In October, 1946, he returning to Burma and found the Buddhist Foreign Mission organized in Mandalay; under the auspices of which he was sent out in July 1947 for a Buddhist survey of the contemporary world, with special reference to the USA. It was the first mission of its kind ever launched from Burma. The outcome of this Mission is detailed in his work Girdling the Globe with Truth. Preaching through Singapore and Malaya, Hong Kong, Shanghai and Manila, he sped across the Pacific through Hawaii to the US, and after a very successful tour of the United States and preaching in England and on the Continent, he arrived in Ceylon in 1950 to attend and address the First Conference of the World Fellowship of Buddhists. In March 1951 he was back to Burma, where right-royal receptions awaited for him in Rangoon and Mandalay. In Mandalay he hoisted the World Buddhist Flag on March 24, 1951, for the first time in Burma.
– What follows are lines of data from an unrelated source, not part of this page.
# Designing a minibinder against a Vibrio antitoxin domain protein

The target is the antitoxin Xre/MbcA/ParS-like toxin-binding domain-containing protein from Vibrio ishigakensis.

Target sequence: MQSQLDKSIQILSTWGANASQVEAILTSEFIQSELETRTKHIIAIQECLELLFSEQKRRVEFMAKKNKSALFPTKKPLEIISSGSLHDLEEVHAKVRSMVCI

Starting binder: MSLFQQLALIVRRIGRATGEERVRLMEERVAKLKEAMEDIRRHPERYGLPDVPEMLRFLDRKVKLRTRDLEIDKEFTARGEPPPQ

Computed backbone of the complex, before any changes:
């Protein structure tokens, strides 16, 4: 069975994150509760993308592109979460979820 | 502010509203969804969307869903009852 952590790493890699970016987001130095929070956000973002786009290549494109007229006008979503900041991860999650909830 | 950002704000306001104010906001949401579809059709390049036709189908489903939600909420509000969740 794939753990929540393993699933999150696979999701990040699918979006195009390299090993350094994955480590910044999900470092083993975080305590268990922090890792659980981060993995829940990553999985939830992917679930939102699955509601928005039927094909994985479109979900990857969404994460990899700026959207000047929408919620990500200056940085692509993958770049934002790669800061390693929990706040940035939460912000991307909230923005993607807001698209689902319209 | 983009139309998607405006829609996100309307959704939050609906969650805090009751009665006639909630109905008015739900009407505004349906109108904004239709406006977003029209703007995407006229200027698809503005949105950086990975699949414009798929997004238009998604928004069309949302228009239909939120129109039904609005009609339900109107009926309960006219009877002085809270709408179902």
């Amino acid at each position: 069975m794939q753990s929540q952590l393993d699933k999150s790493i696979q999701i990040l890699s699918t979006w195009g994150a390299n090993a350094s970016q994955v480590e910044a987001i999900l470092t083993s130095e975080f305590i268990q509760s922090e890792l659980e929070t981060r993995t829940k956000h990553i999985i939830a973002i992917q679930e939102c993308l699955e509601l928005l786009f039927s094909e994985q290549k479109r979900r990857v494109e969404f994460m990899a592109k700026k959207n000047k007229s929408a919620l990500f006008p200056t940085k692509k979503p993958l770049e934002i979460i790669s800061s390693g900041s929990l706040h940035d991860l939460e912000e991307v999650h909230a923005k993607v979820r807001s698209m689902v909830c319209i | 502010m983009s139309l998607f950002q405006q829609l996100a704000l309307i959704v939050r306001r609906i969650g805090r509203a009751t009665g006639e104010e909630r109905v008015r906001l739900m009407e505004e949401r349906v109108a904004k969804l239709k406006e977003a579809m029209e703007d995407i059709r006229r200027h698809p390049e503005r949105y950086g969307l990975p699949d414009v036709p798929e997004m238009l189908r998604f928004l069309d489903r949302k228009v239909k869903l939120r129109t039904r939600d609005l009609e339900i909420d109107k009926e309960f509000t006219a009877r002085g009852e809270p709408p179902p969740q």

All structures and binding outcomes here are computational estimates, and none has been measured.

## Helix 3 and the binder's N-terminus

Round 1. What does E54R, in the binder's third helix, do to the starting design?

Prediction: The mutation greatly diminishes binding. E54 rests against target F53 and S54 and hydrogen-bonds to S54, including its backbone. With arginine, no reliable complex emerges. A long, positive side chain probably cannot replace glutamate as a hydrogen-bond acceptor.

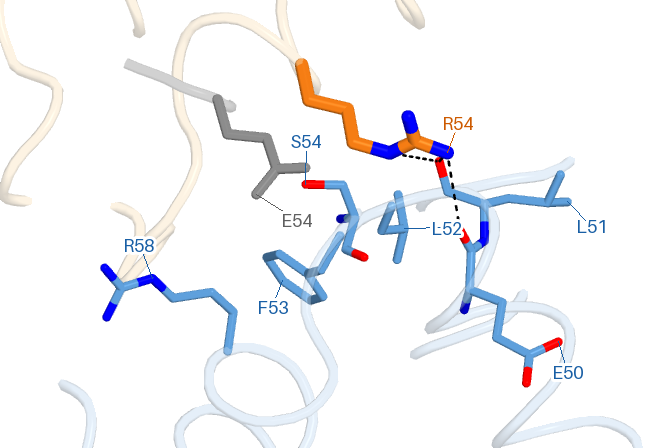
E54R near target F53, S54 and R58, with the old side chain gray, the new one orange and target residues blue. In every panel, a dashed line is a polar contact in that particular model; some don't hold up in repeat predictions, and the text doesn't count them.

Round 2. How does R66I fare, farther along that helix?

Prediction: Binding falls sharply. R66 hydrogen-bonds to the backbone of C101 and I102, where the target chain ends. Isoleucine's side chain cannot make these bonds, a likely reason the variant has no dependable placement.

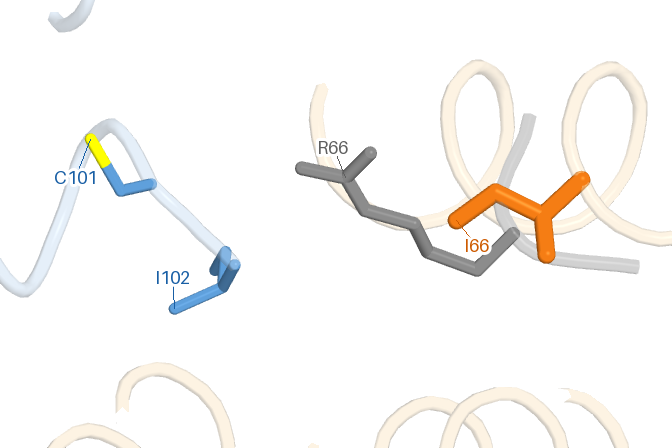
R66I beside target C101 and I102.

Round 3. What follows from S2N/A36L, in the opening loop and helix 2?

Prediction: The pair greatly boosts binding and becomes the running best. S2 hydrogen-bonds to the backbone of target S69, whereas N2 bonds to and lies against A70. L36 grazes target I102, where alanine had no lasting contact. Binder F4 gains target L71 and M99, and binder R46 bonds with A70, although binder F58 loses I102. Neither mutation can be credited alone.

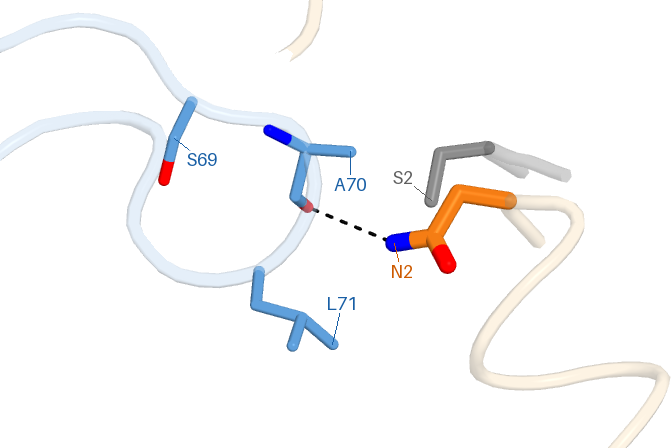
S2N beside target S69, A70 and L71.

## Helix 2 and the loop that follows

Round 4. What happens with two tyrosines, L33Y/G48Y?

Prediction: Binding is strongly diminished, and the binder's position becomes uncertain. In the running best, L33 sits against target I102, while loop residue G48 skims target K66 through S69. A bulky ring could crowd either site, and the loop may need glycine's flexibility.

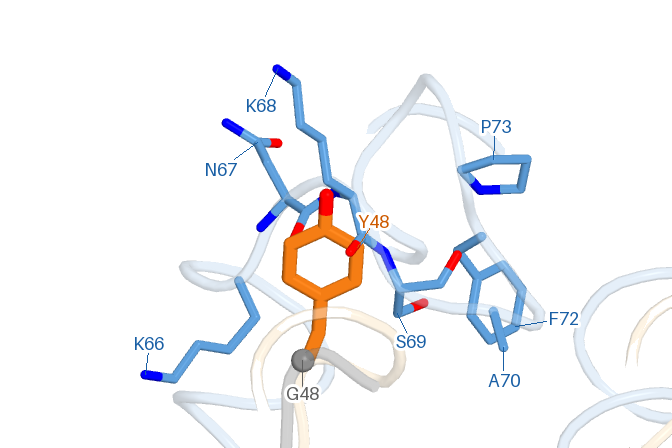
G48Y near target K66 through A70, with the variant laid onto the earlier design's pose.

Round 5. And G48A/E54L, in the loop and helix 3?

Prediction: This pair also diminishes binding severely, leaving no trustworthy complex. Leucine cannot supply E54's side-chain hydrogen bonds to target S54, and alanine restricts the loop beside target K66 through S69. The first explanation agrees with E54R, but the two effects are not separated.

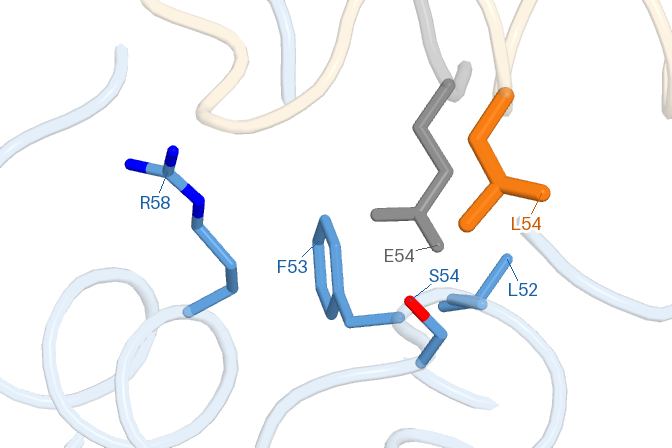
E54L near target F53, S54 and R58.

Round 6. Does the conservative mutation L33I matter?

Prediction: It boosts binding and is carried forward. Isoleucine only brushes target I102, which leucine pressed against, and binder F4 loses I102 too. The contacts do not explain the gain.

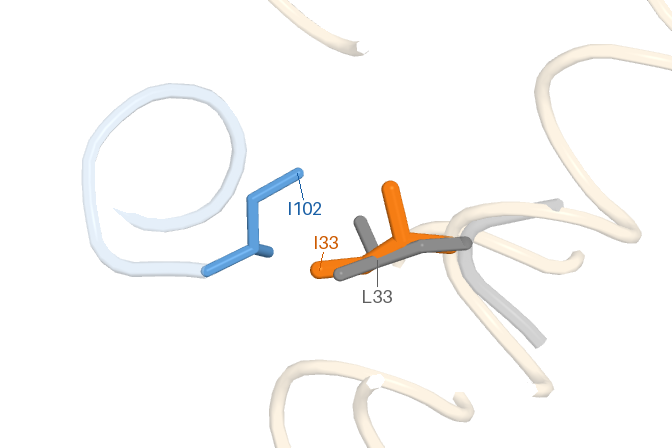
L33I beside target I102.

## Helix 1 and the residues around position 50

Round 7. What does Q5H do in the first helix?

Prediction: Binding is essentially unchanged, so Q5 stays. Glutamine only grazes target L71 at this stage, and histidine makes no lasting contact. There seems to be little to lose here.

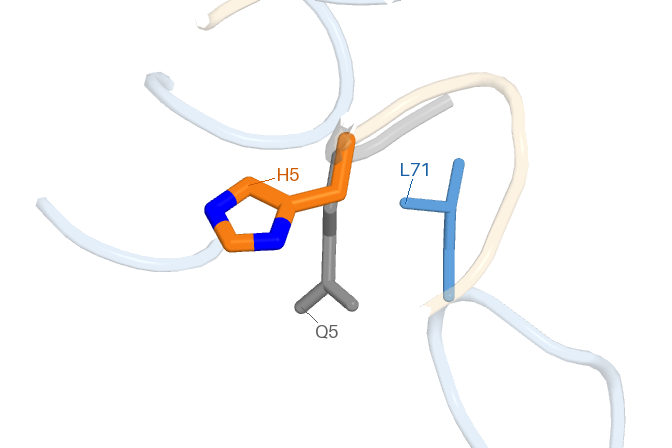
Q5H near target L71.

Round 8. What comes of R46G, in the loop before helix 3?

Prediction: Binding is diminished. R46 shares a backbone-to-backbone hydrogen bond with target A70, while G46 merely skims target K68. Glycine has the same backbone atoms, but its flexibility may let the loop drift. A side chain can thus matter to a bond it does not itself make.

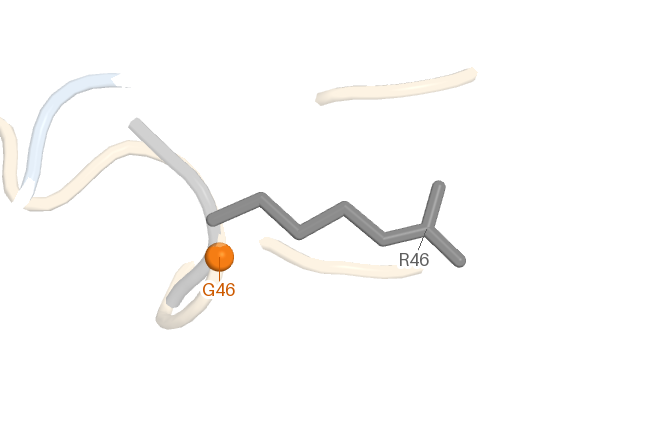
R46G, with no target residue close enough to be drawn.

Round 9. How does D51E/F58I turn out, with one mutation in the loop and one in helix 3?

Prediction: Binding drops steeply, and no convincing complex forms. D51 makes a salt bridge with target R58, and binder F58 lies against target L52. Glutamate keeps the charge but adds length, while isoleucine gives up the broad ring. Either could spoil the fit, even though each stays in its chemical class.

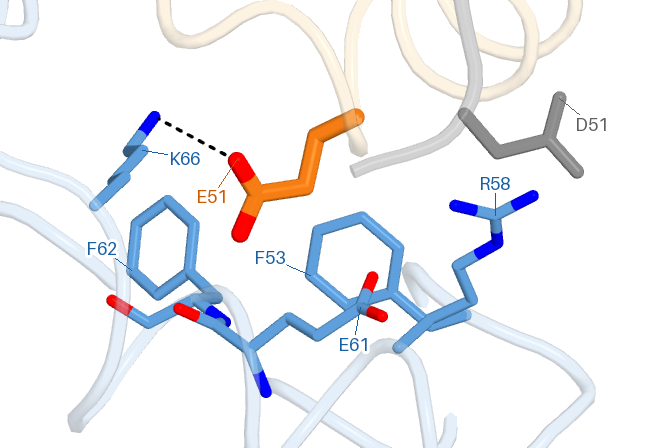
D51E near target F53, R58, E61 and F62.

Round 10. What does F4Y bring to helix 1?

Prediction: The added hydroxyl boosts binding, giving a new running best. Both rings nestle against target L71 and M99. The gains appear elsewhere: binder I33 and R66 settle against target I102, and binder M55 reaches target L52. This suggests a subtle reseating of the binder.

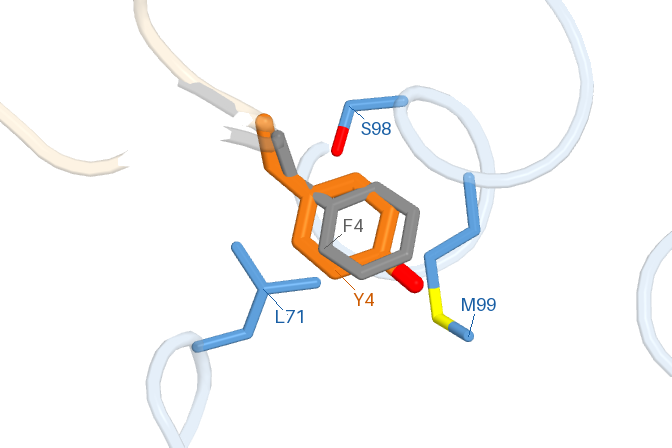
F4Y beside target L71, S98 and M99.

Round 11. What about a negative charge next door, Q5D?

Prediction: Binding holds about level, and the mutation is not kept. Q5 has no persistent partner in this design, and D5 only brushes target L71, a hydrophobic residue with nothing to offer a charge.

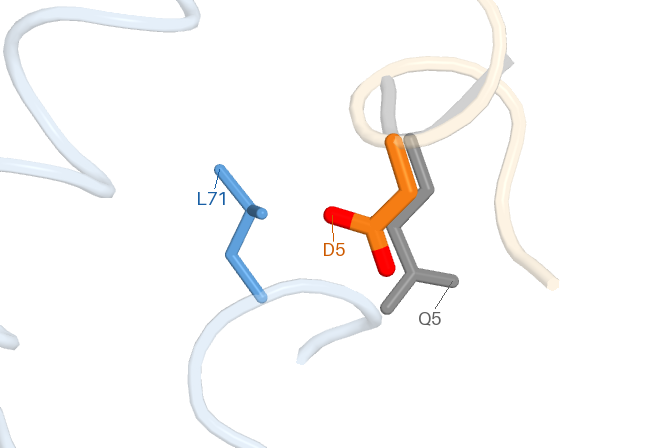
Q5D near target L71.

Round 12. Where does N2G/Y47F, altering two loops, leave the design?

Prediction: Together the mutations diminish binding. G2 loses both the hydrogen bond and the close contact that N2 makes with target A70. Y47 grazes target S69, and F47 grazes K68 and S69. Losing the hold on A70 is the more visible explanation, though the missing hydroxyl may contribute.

After 1951 he preached extensively and repeatedly throughout Burma, also dividing his time between Burma, India and Ceylon; mostly staying in Burma. He attended and addressed the World Fellowship of Buddhists' Conference in Rangoon in 1954. Also, he was elected the Spiritual Patron of the Mahajayanti Celebrations in 1956 in Pakistan.

It was in the early 1930s that Lokanatha and B. R. Ambedkar, the Indian Dalit leader, contacted each other. The correspondence between them reveals that Ambedkar was greatly influenced by Lokanatha, in favor of Buddhism. Ambedkar converted to Buddhism with many of his followers in 1956.

Donations for the world Dhammaduta work flowed freely to Lokanatha in Burma. He had planned for a World Preaching Tour in 1963–1965, which somehow failed to materialize. Towards the end of 1965, he developed a sore on his forehead, which turned cancerous. While preparing for his visit to the US for proper treatment, he succumbed to the temptation of trying indigenous treatment, against all expert advice. He died on May 25, 1966. On May 29, 1966, in Maymyo, his body was taken in a stately procession to the Shwezigon Monastery, where it lies in state for all Burma to pay homage. Friedrich Lustig, who had been a close associate, also attended the funeral.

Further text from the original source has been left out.